Pregunta

I am trying to introduce Git flow to my team. We are a fairly small team and quite agile. We want to release once a day and this means we have limited time towards testing all the changes in the day. Business team wants to be able to control the features that are getting released although its not ideal.

Git flow doesn't seem to accommodate this very well. After cutting a release branch from develop what is the best way to merge selected features to master. Is cherry picking the only option? Is there a better way?

¿Fue útil?

Solución

The standard git flow handling is not ideal if the business team wants to control which features are in the next release. But you will have the same problem with other branching mechanisms.
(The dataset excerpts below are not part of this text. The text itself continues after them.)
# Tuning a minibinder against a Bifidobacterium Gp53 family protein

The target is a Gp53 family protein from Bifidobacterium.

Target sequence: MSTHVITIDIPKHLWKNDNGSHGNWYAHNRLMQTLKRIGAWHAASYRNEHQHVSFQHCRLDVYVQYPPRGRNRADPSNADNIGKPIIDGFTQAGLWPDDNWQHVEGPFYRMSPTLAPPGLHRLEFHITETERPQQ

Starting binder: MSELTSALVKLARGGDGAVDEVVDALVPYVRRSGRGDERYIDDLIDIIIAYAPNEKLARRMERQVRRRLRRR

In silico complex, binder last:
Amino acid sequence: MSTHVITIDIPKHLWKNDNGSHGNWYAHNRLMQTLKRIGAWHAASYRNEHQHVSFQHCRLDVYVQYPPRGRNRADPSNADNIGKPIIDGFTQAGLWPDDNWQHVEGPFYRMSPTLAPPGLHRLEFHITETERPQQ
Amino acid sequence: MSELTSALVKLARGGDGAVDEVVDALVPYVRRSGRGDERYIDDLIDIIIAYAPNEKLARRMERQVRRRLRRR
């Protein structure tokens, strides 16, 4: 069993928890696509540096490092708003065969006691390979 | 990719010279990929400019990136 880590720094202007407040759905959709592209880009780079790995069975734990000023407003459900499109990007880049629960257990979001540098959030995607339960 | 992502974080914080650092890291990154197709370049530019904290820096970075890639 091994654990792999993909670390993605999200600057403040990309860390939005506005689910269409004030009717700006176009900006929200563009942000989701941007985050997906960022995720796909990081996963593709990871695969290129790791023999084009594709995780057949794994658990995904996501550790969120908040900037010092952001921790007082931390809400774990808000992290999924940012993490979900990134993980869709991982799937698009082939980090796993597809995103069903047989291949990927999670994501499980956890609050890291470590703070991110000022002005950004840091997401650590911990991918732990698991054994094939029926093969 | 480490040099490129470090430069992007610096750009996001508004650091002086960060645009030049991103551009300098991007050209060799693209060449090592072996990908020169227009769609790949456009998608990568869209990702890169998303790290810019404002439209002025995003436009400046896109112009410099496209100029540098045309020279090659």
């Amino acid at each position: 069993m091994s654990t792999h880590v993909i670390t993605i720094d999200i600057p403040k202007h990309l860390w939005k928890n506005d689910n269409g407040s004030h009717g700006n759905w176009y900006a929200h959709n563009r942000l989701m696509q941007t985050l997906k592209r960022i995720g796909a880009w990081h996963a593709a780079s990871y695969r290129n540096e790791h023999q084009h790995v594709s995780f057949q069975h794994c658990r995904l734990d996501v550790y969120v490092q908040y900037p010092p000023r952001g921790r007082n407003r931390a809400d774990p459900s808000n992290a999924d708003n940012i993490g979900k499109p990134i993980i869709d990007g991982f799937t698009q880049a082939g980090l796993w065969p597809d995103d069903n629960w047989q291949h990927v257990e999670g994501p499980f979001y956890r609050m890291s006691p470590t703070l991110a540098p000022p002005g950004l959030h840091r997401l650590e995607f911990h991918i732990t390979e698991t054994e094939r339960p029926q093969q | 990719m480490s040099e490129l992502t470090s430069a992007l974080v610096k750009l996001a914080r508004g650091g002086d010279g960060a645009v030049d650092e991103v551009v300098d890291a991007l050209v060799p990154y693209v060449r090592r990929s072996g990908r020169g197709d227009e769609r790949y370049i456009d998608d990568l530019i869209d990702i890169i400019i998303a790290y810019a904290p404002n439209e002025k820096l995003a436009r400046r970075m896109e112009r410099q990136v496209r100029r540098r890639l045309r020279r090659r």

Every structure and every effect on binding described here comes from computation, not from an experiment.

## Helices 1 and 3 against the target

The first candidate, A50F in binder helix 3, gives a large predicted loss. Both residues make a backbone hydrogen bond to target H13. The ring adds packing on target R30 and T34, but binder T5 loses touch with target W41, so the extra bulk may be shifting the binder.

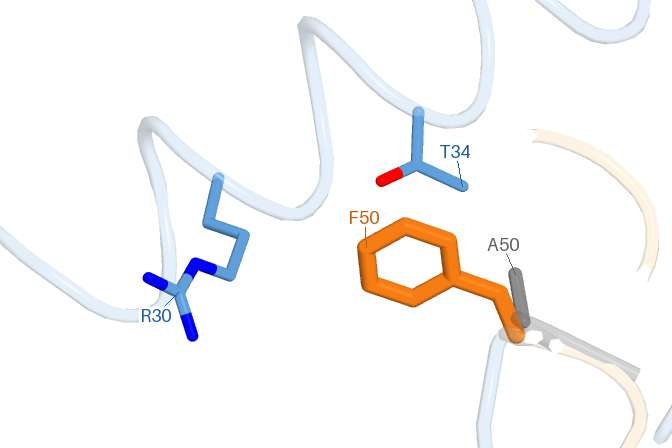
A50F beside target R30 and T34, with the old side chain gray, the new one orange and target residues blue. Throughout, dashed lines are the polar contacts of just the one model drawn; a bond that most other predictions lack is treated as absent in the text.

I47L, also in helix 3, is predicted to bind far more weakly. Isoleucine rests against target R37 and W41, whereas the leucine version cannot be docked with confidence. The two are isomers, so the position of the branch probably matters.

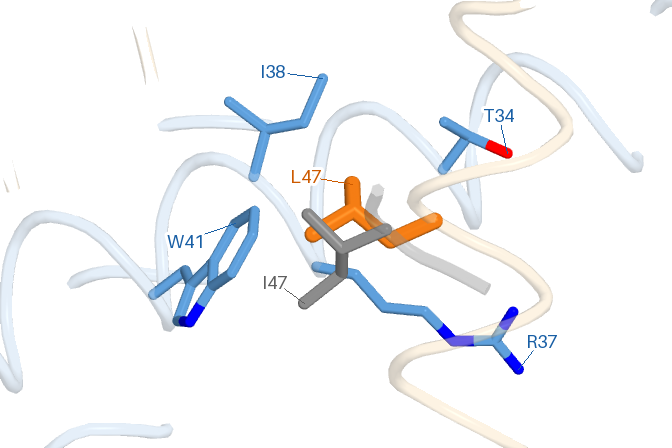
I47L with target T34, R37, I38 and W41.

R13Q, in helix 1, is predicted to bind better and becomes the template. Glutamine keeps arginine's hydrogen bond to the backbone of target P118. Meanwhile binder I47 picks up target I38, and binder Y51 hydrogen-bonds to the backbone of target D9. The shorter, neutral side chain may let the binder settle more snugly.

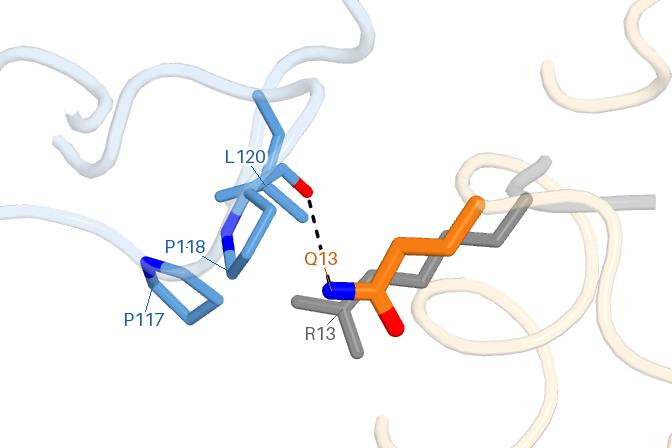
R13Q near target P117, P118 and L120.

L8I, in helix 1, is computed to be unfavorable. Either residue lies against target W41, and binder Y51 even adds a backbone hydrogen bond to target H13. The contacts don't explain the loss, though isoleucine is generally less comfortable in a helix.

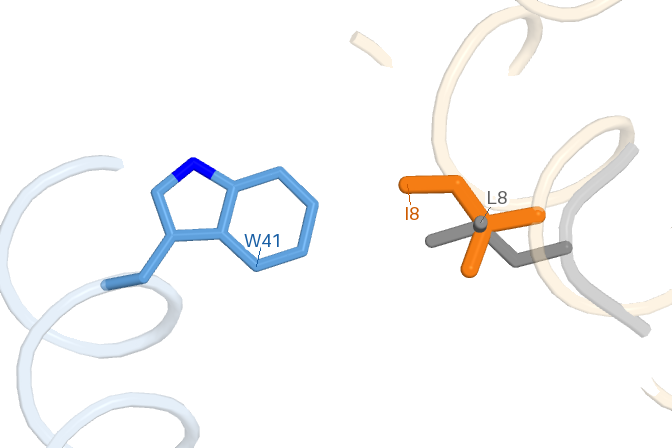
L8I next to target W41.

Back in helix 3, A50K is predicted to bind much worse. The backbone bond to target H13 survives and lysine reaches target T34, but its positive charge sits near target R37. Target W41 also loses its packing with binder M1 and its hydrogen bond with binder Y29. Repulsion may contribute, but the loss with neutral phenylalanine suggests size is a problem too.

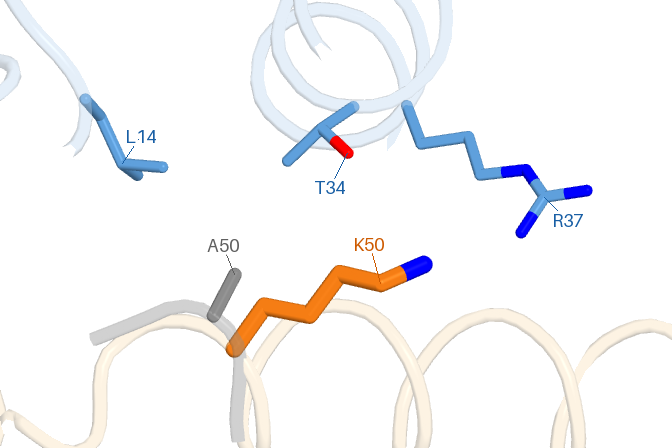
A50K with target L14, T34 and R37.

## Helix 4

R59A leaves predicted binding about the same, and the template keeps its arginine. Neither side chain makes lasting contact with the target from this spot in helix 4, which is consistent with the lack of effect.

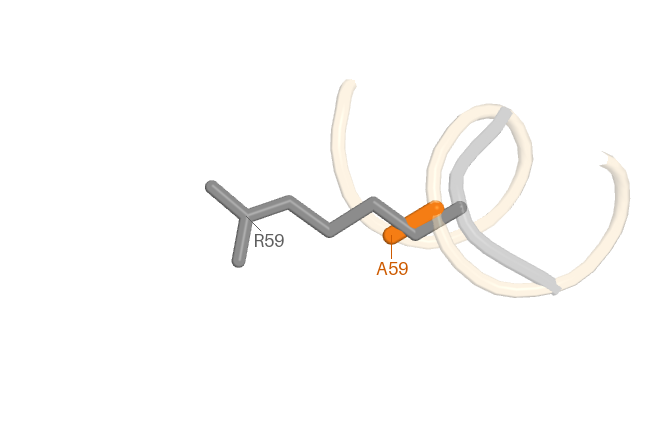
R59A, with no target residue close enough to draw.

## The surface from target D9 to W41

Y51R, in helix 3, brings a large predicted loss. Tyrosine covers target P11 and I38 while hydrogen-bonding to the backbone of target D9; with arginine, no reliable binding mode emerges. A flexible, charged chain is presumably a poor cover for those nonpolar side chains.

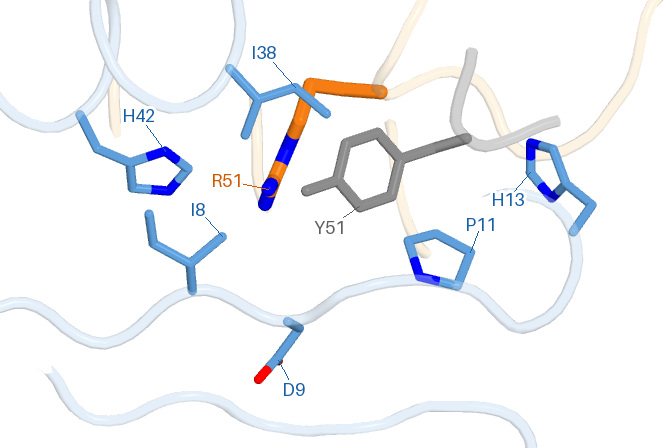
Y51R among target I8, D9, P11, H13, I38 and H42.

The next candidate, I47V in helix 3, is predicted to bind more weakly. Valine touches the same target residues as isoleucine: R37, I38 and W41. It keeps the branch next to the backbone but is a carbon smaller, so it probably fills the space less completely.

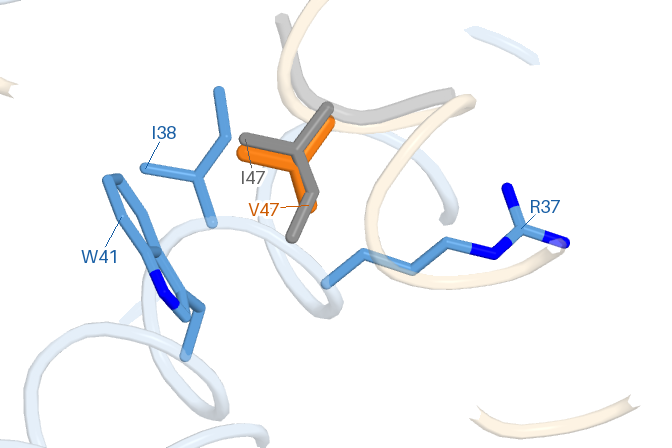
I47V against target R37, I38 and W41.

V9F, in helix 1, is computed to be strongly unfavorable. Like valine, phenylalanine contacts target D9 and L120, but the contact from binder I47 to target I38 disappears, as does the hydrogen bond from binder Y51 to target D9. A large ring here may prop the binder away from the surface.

The default structure for git flow is that you create a feature branch for each new feature. Once you have finished building (and testing) the new feature, you merge the branch back into your develop branch and then remove the feature branch. Then the feature will be included in the next release.
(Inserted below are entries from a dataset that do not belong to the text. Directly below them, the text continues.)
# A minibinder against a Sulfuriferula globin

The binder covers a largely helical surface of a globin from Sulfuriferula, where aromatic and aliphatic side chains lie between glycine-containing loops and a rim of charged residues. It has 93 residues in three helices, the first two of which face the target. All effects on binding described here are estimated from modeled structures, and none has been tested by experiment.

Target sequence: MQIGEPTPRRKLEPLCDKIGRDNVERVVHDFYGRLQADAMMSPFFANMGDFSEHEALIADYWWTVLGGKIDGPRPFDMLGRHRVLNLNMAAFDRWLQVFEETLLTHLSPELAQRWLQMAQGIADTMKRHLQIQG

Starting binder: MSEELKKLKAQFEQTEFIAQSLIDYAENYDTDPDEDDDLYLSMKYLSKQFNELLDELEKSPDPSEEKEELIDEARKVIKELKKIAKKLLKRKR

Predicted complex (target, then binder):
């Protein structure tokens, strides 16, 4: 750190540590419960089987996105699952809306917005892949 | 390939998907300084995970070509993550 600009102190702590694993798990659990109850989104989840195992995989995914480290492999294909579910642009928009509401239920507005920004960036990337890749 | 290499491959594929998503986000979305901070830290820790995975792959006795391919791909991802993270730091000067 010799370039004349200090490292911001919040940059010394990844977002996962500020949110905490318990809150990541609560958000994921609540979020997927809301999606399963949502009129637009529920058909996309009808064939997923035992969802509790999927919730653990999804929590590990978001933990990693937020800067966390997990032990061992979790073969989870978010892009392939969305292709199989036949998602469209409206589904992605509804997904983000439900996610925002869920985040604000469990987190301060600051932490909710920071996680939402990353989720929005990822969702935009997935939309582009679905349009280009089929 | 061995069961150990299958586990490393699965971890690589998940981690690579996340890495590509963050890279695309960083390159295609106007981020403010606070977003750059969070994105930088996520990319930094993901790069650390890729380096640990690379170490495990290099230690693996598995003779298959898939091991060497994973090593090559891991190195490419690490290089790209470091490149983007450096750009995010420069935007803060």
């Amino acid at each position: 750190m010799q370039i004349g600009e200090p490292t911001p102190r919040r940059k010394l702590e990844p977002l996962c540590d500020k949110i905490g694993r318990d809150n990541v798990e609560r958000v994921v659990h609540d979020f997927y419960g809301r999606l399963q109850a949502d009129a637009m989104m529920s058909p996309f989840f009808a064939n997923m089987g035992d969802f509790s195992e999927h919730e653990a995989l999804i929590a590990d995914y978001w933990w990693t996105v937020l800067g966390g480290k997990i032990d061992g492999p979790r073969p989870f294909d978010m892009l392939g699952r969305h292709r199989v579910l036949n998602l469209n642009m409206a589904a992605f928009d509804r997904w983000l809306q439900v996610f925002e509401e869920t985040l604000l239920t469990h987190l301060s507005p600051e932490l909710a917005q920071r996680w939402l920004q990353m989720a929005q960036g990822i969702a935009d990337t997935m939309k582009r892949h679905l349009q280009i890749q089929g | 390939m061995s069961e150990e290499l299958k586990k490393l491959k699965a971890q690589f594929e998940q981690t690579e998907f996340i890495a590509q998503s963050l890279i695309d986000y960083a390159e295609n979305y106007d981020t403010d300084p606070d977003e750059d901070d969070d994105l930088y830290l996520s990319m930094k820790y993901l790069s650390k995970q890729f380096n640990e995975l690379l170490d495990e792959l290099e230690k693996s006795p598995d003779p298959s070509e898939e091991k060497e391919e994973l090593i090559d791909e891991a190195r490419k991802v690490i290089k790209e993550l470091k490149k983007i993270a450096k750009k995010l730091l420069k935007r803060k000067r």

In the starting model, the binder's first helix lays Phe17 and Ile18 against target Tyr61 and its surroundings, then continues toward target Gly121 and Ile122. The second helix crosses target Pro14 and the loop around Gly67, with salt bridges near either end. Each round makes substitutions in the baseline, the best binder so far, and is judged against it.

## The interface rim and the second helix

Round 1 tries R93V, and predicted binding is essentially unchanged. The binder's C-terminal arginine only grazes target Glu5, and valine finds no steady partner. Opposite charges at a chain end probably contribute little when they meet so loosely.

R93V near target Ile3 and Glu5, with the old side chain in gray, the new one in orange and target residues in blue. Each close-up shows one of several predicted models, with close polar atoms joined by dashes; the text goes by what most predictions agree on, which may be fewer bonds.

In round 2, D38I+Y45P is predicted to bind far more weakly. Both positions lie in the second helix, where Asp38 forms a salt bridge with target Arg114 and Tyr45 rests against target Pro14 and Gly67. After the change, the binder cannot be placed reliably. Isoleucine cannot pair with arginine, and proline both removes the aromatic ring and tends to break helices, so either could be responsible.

If a feature should not be included in the next release, you should not merge the feature branch back into the develop branch. That is the best way to make sure it will not be included. It also prevents other developers from creating code that uses (or otherwise requires) the new feature.

I would not recommend cherry-picking. First, a feature can (and frequently will) have multiple commits and it is easy to forget one. Second, if feature B uses code that was added in feature A, and management wants to release feature B without releasing feature A, you're likely to find that feature B is broken. And those dependencies are not always easy to spot.

It makes sense that management wants to prioritize new features, but each feature should be merged back into the develop branch soon after it has been completed (and tested).

Otros consejos

If each feature has its own branch, simply merge that feature branch.